*** Supplied records ***

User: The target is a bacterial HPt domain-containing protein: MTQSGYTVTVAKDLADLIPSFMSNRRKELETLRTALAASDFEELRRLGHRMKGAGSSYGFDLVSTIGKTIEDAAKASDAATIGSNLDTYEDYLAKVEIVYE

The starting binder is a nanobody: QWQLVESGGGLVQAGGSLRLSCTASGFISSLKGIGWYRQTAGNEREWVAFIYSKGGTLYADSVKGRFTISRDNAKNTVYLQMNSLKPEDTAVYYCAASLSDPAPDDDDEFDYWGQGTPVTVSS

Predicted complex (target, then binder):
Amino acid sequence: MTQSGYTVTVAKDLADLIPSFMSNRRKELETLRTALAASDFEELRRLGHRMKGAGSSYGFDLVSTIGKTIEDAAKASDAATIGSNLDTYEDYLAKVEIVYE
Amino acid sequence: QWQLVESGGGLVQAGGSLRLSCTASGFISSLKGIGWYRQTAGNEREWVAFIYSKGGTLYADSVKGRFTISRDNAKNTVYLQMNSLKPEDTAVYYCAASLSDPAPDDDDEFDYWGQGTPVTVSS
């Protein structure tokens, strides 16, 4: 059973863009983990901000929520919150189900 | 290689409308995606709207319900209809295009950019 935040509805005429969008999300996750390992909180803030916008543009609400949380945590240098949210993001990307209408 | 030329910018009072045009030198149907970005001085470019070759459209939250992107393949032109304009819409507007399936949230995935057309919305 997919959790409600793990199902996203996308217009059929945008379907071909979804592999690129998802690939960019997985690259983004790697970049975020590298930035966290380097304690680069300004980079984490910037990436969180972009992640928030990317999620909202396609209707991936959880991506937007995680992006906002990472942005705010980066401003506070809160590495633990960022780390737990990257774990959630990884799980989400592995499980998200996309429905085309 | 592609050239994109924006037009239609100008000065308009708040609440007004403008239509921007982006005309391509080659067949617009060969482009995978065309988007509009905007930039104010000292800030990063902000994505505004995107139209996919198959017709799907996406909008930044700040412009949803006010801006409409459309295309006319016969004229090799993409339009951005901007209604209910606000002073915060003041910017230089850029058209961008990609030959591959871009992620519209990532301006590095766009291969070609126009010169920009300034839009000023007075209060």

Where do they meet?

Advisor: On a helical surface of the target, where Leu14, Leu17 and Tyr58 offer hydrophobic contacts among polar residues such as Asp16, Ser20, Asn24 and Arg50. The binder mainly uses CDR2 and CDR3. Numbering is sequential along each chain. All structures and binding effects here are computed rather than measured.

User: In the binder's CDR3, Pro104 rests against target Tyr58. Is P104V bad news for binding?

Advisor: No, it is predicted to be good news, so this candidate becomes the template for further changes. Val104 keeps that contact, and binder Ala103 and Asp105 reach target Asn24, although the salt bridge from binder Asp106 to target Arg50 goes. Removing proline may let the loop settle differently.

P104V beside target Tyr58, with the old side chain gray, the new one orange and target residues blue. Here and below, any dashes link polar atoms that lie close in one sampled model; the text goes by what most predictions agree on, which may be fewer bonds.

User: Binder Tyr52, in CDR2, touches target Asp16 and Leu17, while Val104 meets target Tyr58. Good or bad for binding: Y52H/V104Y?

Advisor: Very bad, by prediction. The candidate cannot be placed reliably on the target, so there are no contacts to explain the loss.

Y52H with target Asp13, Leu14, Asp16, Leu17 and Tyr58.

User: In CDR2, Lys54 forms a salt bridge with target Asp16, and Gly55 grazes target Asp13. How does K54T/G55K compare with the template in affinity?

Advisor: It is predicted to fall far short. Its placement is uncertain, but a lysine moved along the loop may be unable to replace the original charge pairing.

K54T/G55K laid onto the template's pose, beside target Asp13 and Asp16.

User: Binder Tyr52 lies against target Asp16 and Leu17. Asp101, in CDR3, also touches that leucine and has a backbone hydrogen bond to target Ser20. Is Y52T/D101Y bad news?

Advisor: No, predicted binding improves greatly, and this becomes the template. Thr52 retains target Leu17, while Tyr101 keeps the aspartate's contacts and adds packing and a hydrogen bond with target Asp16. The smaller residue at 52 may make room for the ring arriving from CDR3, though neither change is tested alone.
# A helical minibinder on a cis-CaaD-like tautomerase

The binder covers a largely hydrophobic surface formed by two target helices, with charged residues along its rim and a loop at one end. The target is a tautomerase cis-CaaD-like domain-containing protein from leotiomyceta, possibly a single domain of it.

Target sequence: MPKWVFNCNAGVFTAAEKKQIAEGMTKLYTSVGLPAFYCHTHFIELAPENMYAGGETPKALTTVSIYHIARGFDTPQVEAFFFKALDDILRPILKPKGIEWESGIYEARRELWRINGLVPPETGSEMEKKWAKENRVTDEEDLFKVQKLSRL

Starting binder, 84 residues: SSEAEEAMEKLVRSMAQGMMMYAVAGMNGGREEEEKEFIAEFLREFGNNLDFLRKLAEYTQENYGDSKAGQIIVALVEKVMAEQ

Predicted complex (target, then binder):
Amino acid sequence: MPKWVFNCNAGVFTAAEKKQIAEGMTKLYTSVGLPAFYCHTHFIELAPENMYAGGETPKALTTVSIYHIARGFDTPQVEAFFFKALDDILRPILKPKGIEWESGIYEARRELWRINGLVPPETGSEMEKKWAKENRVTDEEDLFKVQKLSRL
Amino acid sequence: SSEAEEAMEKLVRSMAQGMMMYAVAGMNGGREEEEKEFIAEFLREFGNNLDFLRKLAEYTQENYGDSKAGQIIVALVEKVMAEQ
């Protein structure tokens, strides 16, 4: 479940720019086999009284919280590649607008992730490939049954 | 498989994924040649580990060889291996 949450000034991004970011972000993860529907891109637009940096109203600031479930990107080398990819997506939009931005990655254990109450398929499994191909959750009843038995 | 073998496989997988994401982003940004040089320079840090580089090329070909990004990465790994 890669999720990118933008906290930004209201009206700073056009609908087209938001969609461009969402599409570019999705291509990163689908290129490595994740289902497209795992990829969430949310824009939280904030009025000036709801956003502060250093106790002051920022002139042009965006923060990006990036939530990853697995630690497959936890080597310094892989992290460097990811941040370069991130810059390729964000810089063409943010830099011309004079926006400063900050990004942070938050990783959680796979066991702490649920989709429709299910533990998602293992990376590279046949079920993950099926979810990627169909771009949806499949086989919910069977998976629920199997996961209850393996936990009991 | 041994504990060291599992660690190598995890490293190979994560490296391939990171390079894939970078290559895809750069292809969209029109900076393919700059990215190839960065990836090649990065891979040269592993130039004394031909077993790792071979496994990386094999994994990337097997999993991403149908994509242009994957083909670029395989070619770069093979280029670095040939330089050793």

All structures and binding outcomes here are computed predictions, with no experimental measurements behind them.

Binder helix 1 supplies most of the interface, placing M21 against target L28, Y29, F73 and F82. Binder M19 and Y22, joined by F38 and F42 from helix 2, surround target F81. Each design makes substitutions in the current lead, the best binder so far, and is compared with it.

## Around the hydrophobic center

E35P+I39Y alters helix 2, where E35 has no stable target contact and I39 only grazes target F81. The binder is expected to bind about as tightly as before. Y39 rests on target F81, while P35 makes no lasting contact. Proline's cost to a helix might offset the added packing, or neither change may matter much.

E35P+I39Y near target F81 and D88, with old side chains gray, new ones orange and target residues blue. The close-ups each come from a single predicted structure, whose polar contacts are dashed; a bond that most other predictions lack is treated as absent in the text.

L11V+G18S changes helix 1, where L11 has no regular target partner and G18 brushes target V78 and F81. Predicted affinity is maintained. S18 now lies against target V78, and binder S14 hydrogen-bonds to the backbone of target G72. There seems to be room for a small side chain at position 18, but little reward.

*** End of Supplied records ***

Required action >> What is needed is an exact copy of all the data above.

Exercise result >>
User: The target is a bacterial HPt domain-containing protein: MTQSGYTVTVAKDLADLIPSFMSNRRKELETLRTALAASDFEELRRLGHRMKGAGSSYGFDLVSTIGKTIEDAAKASDAATIGSNLDTYEDYLAKVEIVYE

The starting binder is a nanobody: QWQLVESGGGLVQAGGSLRLSCTASGFISSLKGIGWYRQTAGNEREWVAFIYSKGGTLYADSVKGRFTISRDNAKNTVYLQMNSLKPEDTAVYYCAASLSDPAPDDDDEFDYWGQGTPVTVSS

Predicted complex (target, then binder):
Amino acid sequence: MTQSGYTVTVAKDLADLIPSFMSNRRKELETLRTALAASDFEELRRLGHRMKGAGSSYGFDLVSTIGKTIEDAAKASDAATIGSNLDTYEDYLAKVEIVYE
Amino acid sequence: QWQLVESGGGLVQAGGSLRLSCTASGFISSLKGIGWYRQTAGNEREWVAFIYSKGGTLYADSVKGRFTISRDNAKNTVYLQMNSLKPEDTAVYYCAASLSDPAPDDDDEFDYWGQGTPVTVSS
């Protein structure tokens, strides 16, 4: 059973863009983990901000929520919150189900 | 290689409308995606709207319900209809295009950019 935040509805005429969008999300996750390992909180803030916008543009609400949380945590240098949210993001990307209408 | 030329910018009072045009030198149907970005001085470019070759459209939250992107393949032109304009819409507007399936949230995935057309919305 997919959790409600793990199902996203996308217009059929945008379907071909979804592999690129998802690939960019997985690259983004790697970049975020590298930035966290380097304690680069300004980079984490910037990436969180972009992640928030990317999620909202396609209707991936959880991506937007995680992006906002990472942005705010980066401003506070809160590495633990960022780390737990990257774990959630990884799980989400592995499980998200996309429905085309 | 592609050239994109924006037009239609100008000065308009708040609440007004403008239509921007982006005309391509080659067949617009060969482009995978065309988007509009905007930039104010000292800030990063902000994505505004995107139209996919198959017709799907996406909008930044700040412009949803006010801006409409459309295309006319016969004229090799993409339009951005901007209604209910606000002073915060003041910017230089850029058209961008990609030959591959871009992620519209990532301006590095766009291969070609126009010169920009300034839009000023007075209060």

Where do they meet?

Advisor: On a helical surface of the target, where Leu14, Leu17 and Tyr58 offer hydrophobic contacts among polar residues such as Asp16, Ser20, Asn24 and Arg50. The binder mainly uses CDR2 and CDR3. Numbering is sequential along each chain. All structures and binding effects here are computed rather than measured.

User: In the binder's CDR3, Pro104 rests against target Tyr58. Is P104V bad news for binding?

Advisor: No, it is predicted to be good news, so this candidate becomes the template for further changes. Val104 keeps that contact, and binder Ala103 and Asp105 reach target Asn24, although the salt bridge from binder Asp106 to target Arg50 goes. Removing proline may let the loop settle differently.

P104V beside target Tyr58, with the old side chain gray, the new one orange and target residues blue. Here and below, any dashes link polar atoms that lie close in one sampled model; the text goes by what most predictions agree on, which may be fewer bonds.

User: Binder Tyr52, in CDR2, touches target Asp16 and Leu17, while Val104 meets target Tyr58. Good or bad for binding: Y52H/V104Y?

Advisor: Very bad, by prediction. The candidate cannot be placed reliably on the target, so there are no contacts to explain the loss.

Y52H with target Asp13, Leu14, Asp16, Leu17 and Tyr58.

User: In CDR2, Lys54 forms a salt bridge with target Asp16, and Gly55 grazes target Asp13. How does K54T/G55K compare with the template in affinity?

Advisor: It is predicted to fall far short. Its placement is uncertain, but a lysine moved along the loop may be unable to replace the original charge pairing.

K54T/G55K laid onto the template's pose, beside target Asp13 and Asp16.

User: Binder Tyr52 lies against target Asp16 and Leu17. Asp101, in CDR3, also touches that leucine and has a backbone hydrogen bond to target Ser20. Is Y52T/D101Y bad news?

Advisor: No, predicted binding improves greatly, and this becomes the template. Thr52 retains target Leu17, while Tyr101 keeps the aspartate's contacts and adds packing and a hydrogen bond with target Asp16. The smaller residue at 52 may make room for the ring arriving from CDR3, though neither change is tested alone.
# A helical minibinder on a cis-CaaD-like tautomerase

The binder covers a largely hydrophobic surface formed by two target helices, with charged residues along its rim and a loop at one end. The target is a tautomerase cis-CaaD-like domain-containing protein from leotiomyceta, possibly a single domain of it.

Target sequence: MPKWVFNCNAGVFTAAEKKQIAEGMTKLYTSVGLPAFYCHTHFIELAPENMYAGGETPKALTTVSIYHIARGFDTPQVEAFFFKALDDILRPILKPKGIEWESGIYEARRELWRINGLVPPETGSEMEKKWAKENRVTDEEDLFKVQKLSRL

Starting binder, 84 residues: SSEAEEAMEKLVRSMAQGMMMYAVAGMNGGREEEEKEFIAEFLREFGNNLDFLRKLAEYTQENYGDSKAGQIIVALVEKVMAEQ

Predicted complex (target, then binder):
Amino acid sequence: MPKWVFNCNAGVFTAAEKKQIAEGMTKLYTSVGLPAFYCHTHFIELAPENMYAGGETPKALTTVSIYHIARGFDTPQVEAFFFKALDDILRPILKPKGIEWESGIYEARRELWRINGLVPPETGSEMEKKWAKENRVTDEEDLFKVQKLSRL
Amino acid sequence: SSEAEEAMEKLVRSMAQGMMMYAVAGMNGGREEEEKEFIAEFLREFGNNLDFLRKLAEYTQENYGDSKAGQIIVALVEKVMAEQ
């Protein structure tokens, strides 16, 4: 479940720019086999009284919280590649607008992730490939049954 | 498989994924040649580990060889291996 949450000034991004970011972000993860529907891109637009940096109203600031479930990107080398990819997506939009931005990655254990109450398929499994191909959750009843038995 | 073998496989997988994401982003940004040089320079840090580089090329070909990004990465790994 890669999720990118933008906290930004209201009206700073056009609908087209938001969609461009969402599409570019999705291509990163689908290129490595994740289902497209795992990829969430949310824009939280904030009025000036709801956003502060250093106790002051920022002139042009965006923060990006990036939530990853697995630690497959936890080597310094892989992290460097990811941040370069991130810059390729964000810089063409943010830099011309004079926006400063900050990004942070938050990783959680796979066991702490649920989709429709299910533990998602293992990376590279046949079920993950099926979810990627169909771009949806499949086989919910069977998976629920199997996961209850393996936990009991 | 041994504990060291599992660690190598995890490293190979994560490296391939990171390079894939970078290559895809750069292809969209029109900076393919700059990215190839960065990836090649990065891979040269592993130039004394031909077993790792071979496994990386094999994994990337097997999993991403149908994509242009994957083909670029395989070619770069093979280029670095040939330089050793």

All structures and binding outcomes here are computed predictions, with no experimental measurements behind them.

Binder helix 1 supplies most of the interface, placing M21 against target L28, Y29, F73 and F82. Binder M19 and Y22, joined by F38 and F42 from helix 2, surround target F81. Each design makes substitutions in the current lead, the best binder so far, and is compared with it.

## Around the hydrophobic center

E35P+I39Y alters helix 2, where E35 has no stable target contact and I39 only grazes target F81. The binder is expected to bind about as tightly as before. Y39 rests on target F81, while P35 makes no lasting contact. Proline's cost to a helix might offset the added packing, or neither change may matter much.

E35P+I39Y near target F81 and D88, with old side chains gray, new ones orange and target residues blue. The close-ups each come from a single predicted structure, whose polar contacts are dashed; a bond that most other predictions lack is treated as absent in the text.

L11V+G18S changes helix 1, where L11 has no regular target partner and G18 brushes target V78 and F81. Predicted affinity is maintained. S18 now lies against target V78, and binder S14 hydrogen-bonds to the backbone of target G72. There seems to be room for a small side chain at position 18, but little reward.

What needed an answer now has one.